How long? Maybe when the risk of catching the virus are substantially lower, whether that's through some kind of herd immunity, a vaccine, or a mutation in the virus itself. Maybe when treatment improves to the point that a high risk patient who becomes infected can go to the hospital and have a good chance of coming home. Maybe when we know more about the after effects of Covid19 and how serious/long lasting those complications are, and whether that's actually a bigger problem we need to protect against than we realize right now.
So you tell me, what's a good number for those? What's acceptable? Do we say that if one of every ten patients admitted to the hospital survives we're good to go? If fewer than sixty percent of hospitalized patients develop lasting, debilitating complications we declare that as the magic number and decide that taking further precautions is pointless? How far into the future do you think we might hit whatever the magic numbers are, and can you estimate a date for me on that?
I think once the vaccine is distributed, all the mask mandates will be dropped but maybe 2 percent of the population will continue to wear them all the time and maybe 15 percent during flu season. It will no longer look "strange" to wear one like it was during Covid. Some women may even wear stylish masks just as fashion statements.
Only mask mandates around here are store requirements and they are not even enforced by the stores. However, I do agree now that people are used to wearing a mask it might be worn more often like in some Asian countries.
However, if our government ever comes out and says masks must be worn when outside; I will not wear a mask and take that ticket to court as will millions of others.
A vaccine is very possible and will likely reduce some spread and quite possibly reduce the severity of the disease among a non-trivial amount of people who get vaccinated and then exposed to the virus.
However, will it be magic force-field potion that will give us 100% immunity and prevent all deaths due to covid19? No. The biggest problem I see is that we're condensing down to months what normally takes years. No matter how much money we throw at it, a matter of months is simply not enough time for the scientists to evaluate the studies. Vaccine development normally takes more or less 5 years to get right. These things take time.
But you have to balance that with thousands of people dying.
Scientists want perfect science.
People want to stop dying.
But you have to balance that with thousands of people dying.

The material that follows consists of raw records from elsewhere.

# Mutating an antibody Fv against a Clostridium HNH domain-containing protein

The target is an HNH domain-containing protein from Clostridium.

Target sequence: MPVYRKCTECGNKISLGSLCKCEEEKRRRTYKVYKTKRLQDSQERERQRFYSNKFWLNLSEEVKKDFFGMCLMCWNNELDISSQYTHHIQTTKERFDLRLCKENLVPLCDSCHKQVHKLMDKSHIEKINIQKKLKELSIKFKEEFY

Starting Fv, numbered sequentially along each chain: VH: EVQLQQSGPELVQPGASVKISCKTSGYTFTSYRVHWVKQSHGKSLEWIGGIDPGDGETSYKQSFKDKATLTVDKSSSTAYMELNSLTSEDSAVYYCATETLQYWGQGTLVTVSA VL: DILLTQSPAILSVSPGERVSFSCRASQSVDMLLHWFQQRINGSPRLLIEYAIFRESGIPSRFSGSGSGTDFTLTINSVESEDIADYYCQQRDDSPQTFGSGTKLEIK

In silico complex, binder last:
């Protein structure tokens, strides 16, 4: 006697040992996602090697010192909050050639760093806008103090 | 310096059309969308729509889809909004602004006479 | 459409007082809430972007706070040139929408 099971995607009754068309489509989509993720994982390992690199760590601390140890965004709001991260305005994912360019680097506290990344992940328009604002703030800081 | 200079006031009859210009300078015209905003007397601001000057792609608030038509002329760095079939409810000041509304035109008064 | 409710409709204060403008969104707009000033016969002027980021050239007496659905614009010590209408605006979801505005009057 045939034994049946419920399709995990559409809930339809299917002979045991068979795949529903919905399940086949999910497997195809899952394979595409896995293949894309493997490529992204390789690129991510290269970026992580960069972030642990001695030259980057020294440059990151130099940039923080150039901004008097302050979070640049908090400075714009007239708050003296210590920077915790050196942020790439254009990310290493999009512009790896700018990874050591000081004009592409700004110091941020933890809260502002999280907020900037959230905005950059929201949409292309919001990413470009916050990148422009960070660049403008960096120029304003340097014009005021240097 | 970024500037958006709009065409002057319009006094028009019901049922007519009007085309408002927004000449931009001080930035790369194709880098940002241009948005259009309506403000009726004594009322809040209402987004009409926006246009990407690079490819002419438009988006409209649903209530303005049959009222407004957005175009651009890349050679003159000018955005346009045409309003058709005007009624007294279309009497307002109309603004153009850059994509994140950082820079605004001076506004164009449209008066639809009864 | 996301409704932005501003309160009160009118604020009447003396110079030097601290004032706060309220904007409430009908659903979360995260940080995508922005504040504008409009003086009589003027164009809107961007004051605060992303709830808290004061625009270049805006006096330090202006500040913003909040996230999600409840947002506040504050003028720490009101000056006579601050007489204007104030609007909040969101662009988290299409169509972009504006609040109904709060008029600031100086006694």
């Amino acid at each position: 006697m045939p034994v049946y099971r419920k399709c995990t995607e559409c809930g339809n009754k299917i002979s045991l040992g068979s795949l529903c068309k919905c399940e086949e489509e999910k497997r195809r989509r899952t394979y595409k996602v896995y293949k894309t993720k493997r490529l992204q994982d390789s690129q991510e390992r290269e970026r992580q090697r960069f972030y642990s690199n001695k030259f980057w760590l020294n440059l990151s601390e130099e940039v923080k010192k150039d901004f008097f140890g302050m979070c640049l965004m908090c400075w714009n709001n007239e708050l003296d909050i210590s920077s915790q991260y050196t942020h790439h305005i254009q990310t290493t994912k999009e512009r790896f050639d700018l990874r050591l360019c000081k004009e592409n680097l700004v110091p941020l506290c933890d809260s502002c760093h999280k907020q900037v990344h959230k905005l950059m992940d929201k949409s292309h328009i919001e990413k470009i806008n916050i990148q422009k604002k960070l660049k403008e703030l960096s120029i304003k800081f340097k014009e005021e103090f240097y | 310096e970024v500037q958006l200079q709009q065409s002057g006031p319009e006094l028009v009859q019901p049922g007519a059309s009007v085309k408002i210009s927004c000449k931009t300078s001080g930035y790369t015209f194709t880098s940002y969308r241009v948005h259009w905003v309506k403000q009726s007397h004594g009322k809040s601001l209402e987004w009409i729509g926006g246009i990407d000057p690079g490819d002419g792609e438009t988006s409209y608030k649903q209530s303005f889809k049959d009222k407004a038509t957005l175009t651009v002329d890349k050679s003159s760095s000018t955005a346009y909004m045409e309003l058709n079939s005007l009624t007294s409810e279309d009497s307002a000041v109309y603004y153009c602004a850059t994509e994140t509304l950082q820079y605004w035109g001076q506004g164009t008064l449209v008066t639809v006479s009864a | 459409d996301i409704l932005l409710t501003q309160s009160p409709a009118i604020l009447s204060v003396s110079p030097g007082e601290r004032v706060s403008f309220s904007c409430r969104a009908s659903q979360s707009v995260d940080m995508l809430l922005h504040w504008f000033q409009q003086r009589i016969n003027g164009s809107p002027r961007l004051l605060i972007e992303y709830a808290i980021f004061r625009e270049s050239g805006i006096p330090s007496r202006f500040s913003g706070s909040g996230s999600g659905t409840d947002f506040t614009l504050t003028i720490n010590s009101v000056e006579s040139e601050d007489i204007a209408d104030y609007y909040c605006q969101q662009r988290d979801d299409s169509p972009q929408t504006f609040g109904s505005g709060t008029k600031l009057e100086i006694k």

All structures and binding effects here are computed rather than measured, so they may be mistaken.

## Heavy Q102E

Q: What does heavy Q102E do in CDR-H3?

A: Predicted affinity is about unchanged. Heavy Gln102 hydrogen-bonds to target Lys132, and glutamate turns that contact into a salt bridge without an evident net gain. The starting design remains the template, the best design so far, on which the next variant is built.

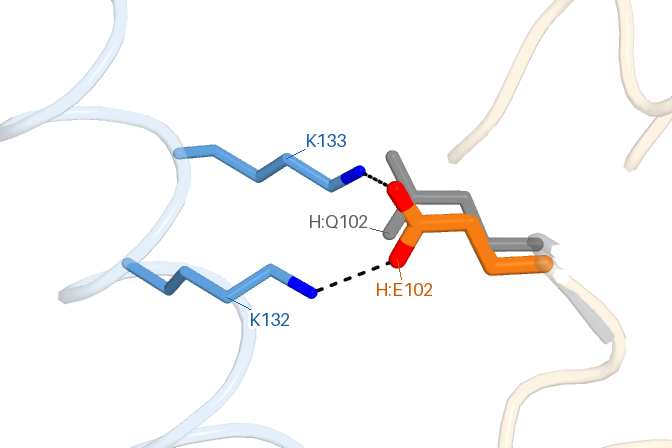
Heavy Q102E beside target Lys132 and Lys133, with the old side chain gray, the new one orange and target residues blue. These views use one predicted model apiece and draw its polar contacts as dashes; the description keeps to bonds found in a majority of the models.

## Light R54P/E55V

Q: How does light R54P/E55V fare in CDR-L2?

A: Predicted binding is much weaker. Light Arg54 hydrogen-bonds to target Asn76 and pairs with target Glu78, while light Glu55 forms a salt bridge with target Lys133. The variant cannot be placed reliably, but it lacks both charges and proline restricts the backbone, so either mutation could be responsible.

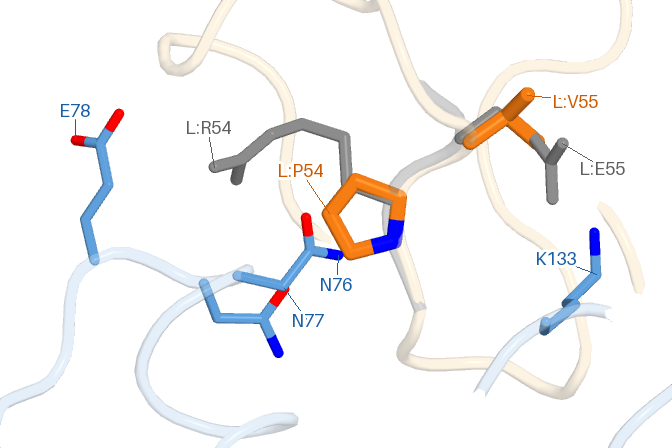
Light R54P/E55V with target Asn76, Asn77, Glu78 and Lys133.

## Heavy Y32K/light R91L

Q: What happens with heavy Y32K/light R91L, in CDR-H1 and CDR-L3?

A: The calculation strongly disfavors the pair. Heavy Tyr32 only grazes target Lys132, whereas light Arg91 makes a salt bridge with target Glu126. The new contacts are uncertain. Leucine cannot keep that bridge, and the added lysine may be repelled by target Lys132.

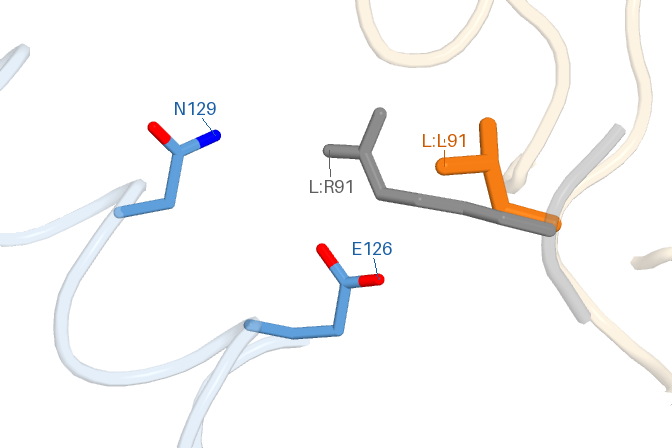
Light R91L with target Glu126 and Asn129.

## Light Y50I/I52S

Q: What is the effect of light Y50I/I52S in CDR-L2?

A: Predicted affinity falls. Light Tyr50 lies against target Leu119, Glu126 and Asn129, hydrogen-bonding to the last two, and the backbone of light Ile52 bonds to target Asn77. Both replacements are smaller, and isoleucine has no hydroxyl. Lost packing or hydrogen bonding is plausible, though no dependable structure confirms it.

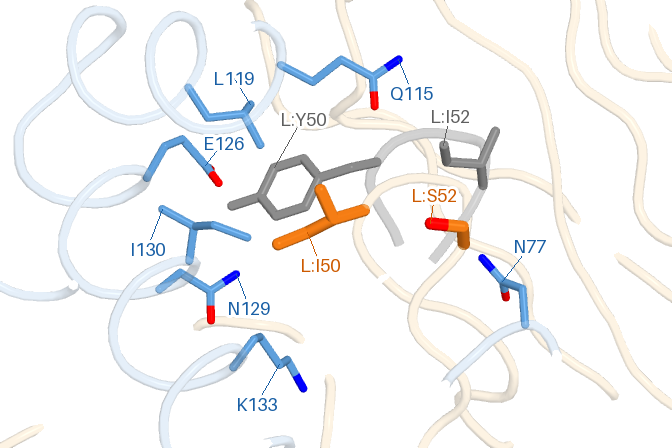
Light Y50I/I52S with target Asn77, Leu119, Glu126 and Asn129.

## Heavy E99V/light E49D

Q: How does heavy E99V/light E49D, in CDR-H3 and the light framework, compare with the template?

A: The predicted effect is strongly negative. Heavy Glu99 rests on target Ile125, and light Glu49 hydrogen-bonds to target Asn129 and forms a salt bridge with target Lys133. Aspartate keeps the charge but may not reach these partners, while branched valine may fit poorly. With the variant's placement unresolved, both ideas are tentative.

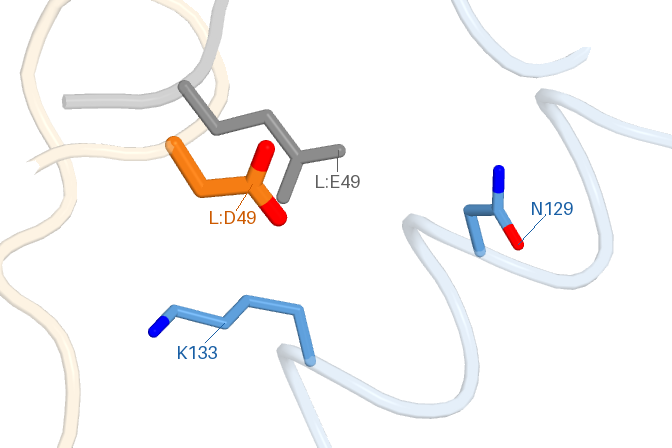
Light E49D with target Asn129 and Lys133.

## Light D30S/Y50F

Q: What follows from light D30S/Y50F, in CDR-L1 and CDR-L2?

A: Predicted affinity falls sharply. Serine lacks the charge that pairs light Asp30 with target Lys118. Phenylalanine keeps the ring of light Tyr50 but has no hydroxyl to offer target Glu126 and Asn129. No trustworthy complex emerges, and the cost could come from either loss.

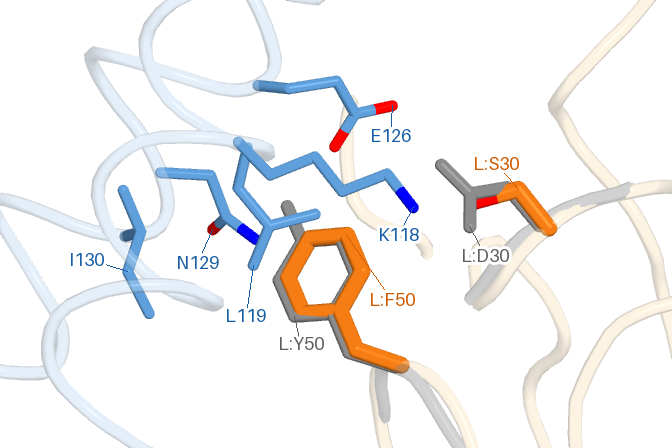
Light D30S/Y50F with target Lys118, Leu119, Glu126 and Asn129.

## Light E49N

Scientists want perfect science.
People want to stop dying.
Scientists understand that "perfection" is impossible. They want evidence-based inferences, that are progressively solidified through further experimentation. It's the general public that's more leery of both merely incremental progress, and tentative conclusions. That is a combination for failure.
Some people may "want to stop dying". Others are just fine with dying, and instead want for the restrictions to stop. A vaccine serves the desires of both. I'm all in favor of rushing a vaccine to mass-production and deployment. But the cover-your-posterior crowd, may not.
Our impediments now - whether scientific, or social - are mainly about aversion to risk. It's the same problem that precludes us sending astronauts to Mars, or building a supersonic aircraft, or making seminal advances in medicine, or - more to our current topic - doing something definitive about the 'rona. People are worried about side-effects, lawsuits, unintended consequences... in other words, risk.
A risk-averse people can not advance. It's as simple as that.